TASK INSTRUCTIONS
Among the lines below, keep only those from the one containing "L111I near target" through the one containing "L109E and L100Q", and reproduce them exactly.

SOURCE DATA
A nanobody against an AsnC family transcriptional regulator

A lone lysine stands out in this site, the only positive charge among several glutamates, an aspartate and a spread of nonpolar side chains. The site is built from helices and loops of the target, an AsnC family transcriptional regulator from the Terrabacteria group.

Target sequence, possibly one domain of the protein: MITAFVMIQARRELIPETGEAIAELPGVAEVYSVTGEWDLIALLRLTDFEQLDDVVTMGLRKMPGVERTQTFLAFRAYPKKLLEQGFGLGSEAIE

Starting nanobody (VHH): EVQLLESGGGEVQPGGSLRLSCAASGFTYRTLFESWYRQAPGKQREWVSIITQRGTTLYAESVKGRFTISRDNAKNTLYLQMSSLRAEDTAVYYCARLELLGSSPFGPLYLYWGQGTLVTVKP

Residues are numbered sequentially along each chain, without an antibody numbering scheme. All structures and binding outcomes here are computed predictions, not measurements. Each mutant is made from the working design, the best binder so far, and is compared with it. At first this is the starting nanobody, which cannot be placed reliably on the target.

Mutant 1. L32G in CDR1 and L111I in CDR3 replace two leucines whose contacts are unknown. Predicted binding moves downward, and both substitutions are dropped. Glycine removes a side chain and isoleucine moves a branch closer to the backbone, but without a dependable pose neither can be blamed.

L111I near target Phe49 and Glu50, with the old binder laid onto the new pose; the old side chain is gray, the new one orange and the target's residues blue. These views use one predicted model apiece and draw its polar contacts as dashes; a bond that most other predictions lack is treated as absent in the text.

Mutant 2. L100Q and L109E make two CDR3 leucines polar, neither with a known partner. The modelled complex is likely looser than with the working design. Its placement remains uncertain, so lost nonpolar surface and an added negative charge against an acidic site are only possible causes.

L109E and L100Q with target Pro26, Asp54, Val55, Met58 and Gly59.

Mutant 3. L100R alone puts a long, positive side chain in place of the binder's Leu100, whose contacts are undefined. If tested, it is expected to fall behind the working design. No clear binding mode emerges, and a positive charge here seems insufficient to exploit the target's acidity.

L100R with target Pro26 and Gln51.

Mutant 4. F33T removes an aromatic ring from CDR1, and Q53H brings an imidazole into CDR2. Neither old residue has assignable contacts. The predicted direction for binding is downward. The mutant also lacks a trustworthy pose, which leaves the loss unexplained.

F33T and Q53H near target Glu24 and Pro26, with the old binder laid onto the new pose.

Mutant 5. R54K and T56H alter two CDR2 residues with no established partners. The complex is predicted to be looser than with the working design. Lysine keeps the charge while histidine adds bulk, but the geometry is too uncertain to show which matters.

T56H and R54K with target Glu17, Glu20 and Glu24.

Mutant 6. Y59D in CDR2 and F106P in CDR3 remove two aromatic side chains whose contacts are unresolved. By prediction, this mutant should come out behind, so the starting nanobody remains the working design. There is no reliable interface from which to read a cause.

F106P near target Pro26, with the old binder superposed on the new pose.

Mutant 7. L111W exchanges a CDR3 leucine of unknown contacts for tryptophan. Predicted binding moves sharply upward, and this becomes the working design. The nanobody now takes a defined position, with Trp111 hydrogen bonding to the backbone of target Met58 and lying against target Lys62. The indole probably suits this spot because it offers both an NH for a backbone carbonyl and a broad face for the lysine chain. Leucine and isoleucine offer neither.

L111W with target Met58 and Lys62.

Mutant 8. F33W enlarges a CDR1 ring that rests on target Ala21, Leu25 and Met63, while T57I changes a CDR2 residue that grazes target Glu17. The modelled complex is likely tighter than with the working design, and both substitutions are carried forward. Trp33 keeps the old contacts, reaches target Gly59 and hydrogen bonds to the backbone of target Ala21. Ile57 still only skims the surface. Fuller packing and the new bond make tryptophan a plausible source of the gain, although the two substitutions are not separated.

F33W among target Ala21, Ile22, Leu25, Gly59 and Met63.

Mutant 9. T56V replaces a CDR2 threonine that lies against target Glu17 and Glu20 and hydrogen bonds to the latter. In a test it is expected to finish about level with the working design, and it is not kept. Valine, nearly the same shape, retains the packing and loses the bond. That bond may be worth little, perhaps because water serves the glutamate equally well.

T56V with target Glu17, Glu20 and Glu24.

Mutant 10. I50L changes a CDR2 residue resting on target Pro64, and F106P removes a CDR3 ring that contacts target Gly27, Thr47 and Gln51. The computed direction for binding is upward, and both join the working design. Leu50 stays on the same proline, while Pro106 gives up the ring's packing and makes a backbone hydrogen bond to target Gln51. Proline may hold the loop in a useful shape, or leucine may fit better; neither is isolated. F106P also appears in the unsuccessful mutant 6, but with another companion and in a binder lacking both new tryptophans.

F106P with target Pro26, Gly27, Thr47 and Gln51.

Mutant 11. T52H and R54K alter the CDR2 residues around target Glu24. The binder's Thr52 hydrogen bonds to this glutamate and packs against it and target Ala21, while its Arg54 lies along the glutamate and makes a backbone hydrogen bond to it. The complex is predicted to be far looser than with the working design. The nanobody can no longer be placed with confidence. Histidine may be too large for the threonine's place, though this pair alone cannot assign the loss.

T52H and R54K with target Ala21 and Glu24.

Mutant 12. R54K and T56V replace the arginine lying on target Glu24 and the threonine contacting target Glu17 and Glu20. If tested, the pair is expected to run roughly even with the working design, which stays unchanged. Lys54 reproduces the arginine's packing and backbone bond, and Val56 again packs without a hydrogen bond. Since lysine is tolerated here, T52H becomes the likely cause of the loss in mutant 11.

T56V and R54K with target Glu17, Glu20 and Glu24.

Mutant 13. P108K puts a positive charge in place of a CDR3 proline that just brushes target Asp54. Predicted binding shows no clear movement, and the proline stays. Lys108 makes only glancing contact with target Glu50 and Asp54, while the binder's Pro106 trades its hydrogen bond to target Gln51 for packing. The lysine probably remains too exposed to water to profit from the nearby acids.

RESPONSE AREA
L111I near target Phe49 and Glu50, with the old binder laid onto the new pose; the old side chain is gray, the new one orange and the target's residues blue. These views use one predicted model apiece and draw its polar contacts as dashes; a bond that most other predictions lack is treated as absent in the text.

Mutant 2. L100Q and L109E make two CDR3 leucines polar, neither with a known partner. The modelled complex is likely looser than with the working design. Its placement remains uncertain, so lost nonpolar surface and an added negative charge against an acidic site are only possible causes.

L109E and L100Q with target Pro26, Asp54, Val55, Met58 and Gly59.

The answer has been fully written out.